### What is needed
Your answer should be the lines below from the one with "Predicted starting complex, target" to the one with "16, 4: 397994330990869950190697307007235990291929", both included, given again exactly and with nothing added.

### Data provided
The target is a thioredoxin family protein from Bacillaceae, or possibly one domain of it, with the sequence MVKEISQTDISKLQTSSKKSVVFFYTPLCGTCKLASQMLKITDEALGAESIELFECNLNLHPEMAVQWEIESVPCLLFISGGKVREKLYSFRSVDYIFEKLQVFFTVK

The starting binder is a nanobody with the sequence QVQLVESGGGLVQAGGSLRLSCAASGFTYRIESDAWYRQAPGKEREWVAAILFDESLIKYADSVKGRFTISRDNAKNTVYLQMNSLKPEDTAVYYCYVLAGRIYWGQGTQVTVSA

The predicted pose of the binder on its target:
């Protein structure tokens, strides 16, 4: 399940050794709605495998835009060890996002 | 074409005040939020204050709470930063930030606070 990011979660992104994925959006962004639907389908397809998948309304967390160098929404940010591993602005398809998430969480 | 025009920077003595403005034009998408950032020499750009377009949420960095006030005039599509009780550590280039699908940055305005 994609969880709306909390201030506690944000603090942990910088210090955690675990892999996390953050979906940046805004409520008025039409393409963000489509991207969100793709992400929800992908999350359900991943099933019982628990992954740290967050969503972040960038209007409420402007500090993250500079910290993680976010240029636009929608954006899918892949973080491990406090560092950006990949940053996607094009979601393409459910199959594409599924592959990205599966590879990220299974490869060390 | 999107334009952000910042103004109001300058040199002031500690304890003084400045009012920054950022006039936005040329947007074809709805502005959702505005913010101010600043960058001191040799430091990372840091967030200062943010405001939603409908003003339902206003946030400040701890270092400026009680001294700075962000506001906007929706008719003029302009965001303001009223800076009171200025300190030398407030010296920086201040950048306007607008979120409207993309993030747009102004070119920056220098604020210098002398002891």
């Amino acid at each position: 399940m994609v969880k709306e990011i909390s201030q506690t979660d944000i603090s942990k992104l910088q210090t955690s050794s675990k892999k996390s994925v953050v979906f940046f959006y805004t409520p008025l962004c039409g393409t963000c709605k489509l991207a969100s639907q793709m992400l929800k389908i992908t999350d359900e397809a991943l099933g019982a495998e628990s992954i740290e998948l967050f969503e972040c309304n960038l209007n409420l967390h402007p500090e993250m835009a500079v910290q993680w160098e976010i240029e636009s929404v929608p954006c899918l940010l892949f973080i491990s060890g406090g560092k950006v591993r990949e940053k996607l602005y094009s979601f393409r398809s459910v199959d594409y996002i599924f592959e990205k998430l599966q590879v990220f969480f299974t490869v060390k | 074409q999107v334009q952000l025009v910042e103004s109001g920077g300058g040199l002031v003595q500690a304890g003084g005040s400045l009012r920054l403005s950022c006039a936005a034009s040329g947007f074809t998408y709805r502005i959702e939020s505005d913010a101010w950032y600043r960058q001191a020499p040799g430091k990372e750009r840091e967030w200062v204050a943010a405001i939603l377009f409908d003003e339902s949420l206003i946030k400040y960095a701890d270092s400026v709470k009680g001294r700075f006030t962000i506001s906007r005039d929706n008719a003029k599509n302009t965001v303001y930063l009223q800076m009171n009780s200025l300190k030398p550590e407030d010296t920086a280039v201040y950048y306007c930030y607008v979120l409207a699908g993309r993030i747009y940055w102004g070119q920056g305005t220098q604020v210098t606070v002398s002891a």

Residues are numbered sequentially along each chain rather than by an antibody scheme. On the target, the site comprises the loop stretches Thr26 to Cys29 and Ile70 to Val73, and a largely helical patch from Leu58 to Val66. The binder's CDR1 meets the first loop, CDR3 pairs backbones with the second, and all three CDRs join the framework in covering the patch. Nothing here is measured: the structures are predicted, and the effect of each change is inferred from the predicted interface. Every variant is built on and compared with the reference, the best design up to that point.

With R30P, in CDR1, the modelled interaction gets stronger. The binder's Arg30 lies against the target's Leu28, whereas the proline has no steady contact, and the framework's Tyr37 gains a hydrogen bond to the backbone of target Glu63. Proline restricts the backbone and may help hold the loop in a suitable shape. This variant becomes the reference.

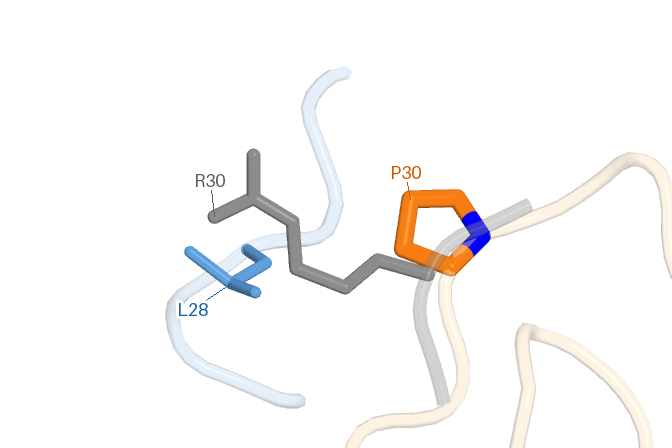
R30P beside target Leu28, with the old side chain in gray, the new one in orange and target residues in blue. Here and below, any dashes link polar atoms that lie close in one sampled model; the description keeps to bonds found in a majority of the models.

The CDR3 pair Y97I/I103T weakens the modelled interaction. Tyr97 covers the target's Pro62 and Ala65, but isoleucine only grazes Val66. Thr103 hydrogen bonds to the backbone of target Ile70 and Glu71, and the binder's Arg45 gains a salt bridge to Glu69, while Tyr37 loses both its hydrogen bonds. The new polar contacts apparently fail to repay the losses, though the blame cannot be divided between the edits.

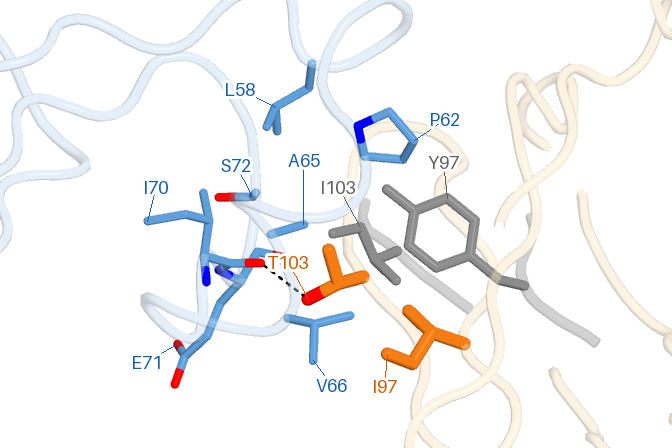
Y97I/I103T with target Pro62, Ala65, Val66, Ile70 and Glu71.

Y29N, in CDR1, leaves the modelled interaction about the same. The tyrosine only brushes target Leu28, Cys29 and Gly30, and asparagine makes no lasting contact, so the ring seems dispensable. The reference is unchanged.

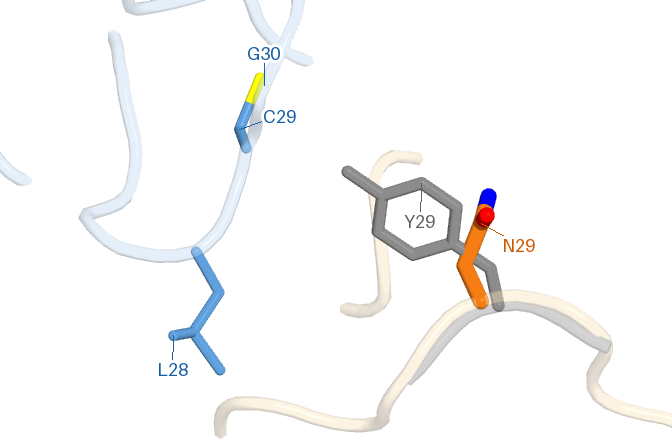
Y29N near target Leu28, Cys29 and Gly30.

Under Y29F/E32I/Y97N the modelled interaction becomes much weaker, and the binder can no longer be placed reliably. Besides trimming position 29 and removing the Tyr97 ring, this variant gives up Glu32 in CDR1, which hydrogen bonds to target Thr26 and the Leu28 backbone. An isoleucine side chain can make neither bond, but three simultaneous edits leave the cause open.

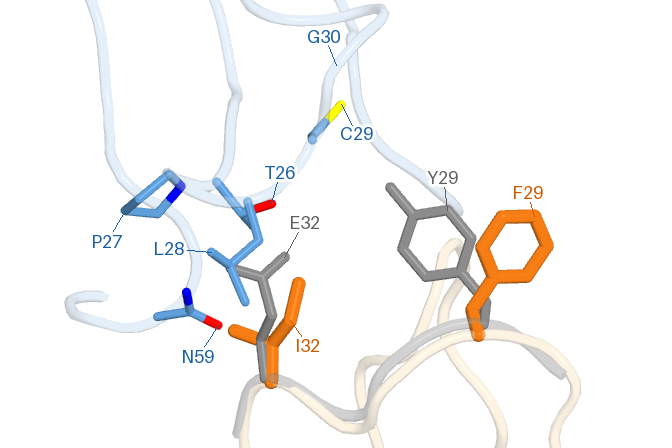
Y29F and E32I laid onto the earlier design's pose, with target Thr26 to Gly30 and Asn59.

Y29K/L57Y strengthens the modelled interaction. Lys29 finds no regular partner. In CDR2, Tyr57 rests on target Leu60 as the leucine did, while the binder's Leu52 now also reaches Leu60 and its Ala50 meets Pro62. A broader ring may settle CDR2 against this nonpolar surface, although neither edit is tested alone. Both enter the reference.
---
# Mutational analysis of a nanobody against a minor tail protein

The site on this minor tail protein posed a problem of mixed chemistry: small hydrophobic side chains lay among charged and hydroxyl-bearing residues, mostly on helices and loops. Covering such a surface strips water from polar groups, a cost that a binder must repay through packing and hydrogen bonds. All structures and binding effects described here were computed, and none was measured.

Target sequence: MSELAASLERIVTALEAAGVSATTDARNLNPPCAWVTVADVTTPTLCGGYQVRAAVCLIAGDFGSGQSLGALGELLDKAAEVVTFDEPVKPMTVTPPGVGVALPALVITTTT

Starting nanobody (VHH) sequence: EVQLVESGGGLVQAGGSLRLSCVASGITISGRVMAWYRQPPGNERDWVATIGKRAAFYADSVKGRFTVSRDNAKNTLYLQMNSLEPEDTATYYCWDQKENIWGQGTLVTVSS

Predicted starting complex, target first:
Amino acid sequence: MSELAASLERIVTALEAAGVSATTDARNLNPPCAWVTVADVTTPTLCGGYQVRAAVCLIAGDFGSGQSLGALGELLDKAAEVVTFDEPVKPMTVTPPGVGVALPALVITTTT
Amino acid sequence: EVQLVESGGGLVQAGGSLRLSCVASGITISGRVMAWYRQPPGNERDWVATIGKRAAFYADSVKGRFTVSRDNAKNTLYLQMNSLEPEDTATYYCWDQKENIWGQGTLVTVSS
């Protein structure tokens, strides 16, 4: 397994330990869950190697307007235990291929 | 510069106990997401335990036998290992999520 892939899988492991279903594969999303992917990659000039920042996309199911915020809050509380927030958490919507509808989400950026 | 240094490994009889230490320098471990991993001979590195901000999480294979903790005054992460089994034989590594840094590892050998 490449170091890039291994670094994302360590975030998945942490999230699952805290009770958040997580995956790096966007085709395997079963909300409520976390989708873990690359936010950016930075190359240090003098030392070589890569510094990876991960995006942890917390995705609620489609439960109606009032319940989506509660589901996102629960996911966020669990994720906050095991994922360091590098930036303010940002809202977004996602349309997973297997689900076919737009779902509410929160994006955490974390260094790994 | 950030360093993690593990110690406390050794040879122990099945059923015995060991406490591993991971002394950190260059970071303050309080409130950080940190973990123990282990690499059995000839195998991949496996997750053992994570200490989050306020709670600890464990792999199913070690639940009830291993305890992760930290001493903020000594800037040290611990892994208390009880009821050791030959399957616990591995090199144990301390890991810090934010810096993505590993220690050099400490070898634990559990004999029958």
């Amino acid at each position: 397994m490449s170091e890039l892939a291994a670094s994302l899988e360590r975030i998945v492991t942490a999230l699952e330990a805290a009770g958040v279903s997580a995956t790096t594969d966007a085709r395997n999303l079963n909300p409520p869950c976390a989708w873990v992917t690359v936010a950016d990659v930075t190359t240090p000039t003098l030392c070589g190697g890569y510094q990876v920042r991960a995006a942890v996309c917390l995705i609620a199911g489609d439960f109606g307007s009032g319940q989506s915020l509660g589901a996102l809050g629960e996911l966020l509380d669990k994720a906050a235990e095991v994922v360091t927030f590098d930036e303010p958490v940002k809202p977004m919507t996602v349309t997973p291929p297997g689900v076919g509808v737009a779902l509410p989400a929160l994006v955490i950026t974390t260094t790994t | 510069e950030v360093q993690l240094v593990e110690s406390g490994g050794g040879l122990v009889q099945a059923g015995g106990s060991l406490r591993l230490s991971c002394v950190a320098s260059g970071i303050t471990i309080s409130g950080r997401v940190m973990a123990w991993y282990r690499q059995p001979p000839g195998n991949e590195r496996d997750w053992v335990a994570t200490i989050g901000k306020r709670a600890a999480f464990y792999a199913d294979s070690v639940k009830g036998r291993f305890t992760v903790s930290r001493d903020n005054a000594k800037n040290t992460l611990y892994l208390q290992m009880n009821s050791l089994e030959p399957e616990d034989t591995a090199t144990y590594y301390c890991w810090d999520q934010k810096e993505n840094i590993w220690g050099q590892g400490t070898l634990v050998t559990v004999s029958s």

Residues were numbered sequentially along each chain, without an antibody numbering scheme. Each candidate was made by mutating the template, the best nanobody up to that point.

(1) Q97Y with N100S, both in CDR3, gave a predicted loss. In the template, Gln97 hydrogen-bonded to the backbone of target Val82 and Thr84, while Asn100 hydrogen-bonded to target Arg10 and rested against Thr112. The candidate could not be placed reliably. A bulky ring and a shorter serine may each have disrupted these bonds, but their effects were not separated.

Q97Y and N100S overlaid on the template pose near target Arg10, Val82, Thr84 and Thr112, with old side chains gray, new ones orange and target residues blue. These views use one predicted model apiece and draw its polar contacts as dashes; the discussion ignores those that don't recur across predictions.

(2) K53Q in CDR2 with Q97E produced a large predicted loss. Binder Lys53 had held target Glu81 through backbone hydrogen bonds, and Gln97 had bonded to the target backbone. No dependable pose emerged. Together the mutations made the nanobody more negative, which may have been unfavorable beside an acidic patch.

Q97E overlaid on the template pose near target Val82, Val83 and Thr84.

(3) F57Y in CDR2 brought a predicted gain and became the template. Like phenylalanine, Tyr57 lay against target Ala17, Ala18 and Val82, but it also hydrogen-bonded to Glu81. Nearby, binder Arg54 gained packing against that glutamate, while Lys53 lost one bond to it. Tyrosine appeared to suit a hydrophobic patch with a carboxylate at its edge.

### Result of this task
Predicted starting complex, target first:
Amino acid sequence: MSELAASLERIVTALEAAGVSATTDARNLNPPCAWVTVADVTTPTLCGGYQVRAAVCLIAGDFGSGQSLGALGELLDKAAEVVTFDEPVKPMTVTPPGVGVALPALVITTTT
Amino acid sequence: EVQLVESGGGLVQAGGSLRLSCVASGITISGRVMAWYRQPPGNERDWVATIGKRAAFYADSVKGRFTVSRDNAKNTLYLQMNSLEPEDTATYYCWDQKENIWGQGTLVTVSS
């Protein structure tokens, strides 16, 4: 397994330990869950190697307007235990291929 | 510069106990997401335990036998290992999520 892939899988492991279903594969999303992917990659000039920042996309199911915020809050509380927030958490919507509808989400950026 | 240094490994009889230490320098471990991993001979590195901000999480294979903790005054992460089994034989590594840094590892050998 490449170091890039291994670094994302360590975030998945942490999230699952805290009770958040997580995956790096966007085709395997079963909300409520976390989708873990690359936010950016930075190359240090003098030392070589890569510094990876991960995006942890917390995705609620489609439960109606009032319940989506509660589901996102629960996911966020669990994720906050095991994922360091590098930036303010940002809202977004996602349309997973297997689900076919737009779902509410929160994006955490974390260094790994 | 950030360093993690593990110690406390050794040879122990099945059923015995060991406490591993991971002394950190260059970071303050309080409130950080940190973990123990282990690499059995000839195998991949496996997750053992994570200490989050306020709670600890464990792999199913070690639940009830291993305890992760930290001493903020000594800037040290611990892994208390009880009821050791030959399957616990591995090199144990301390890991810090934010810096993505590993220690050099400490070898634990559990004999029958």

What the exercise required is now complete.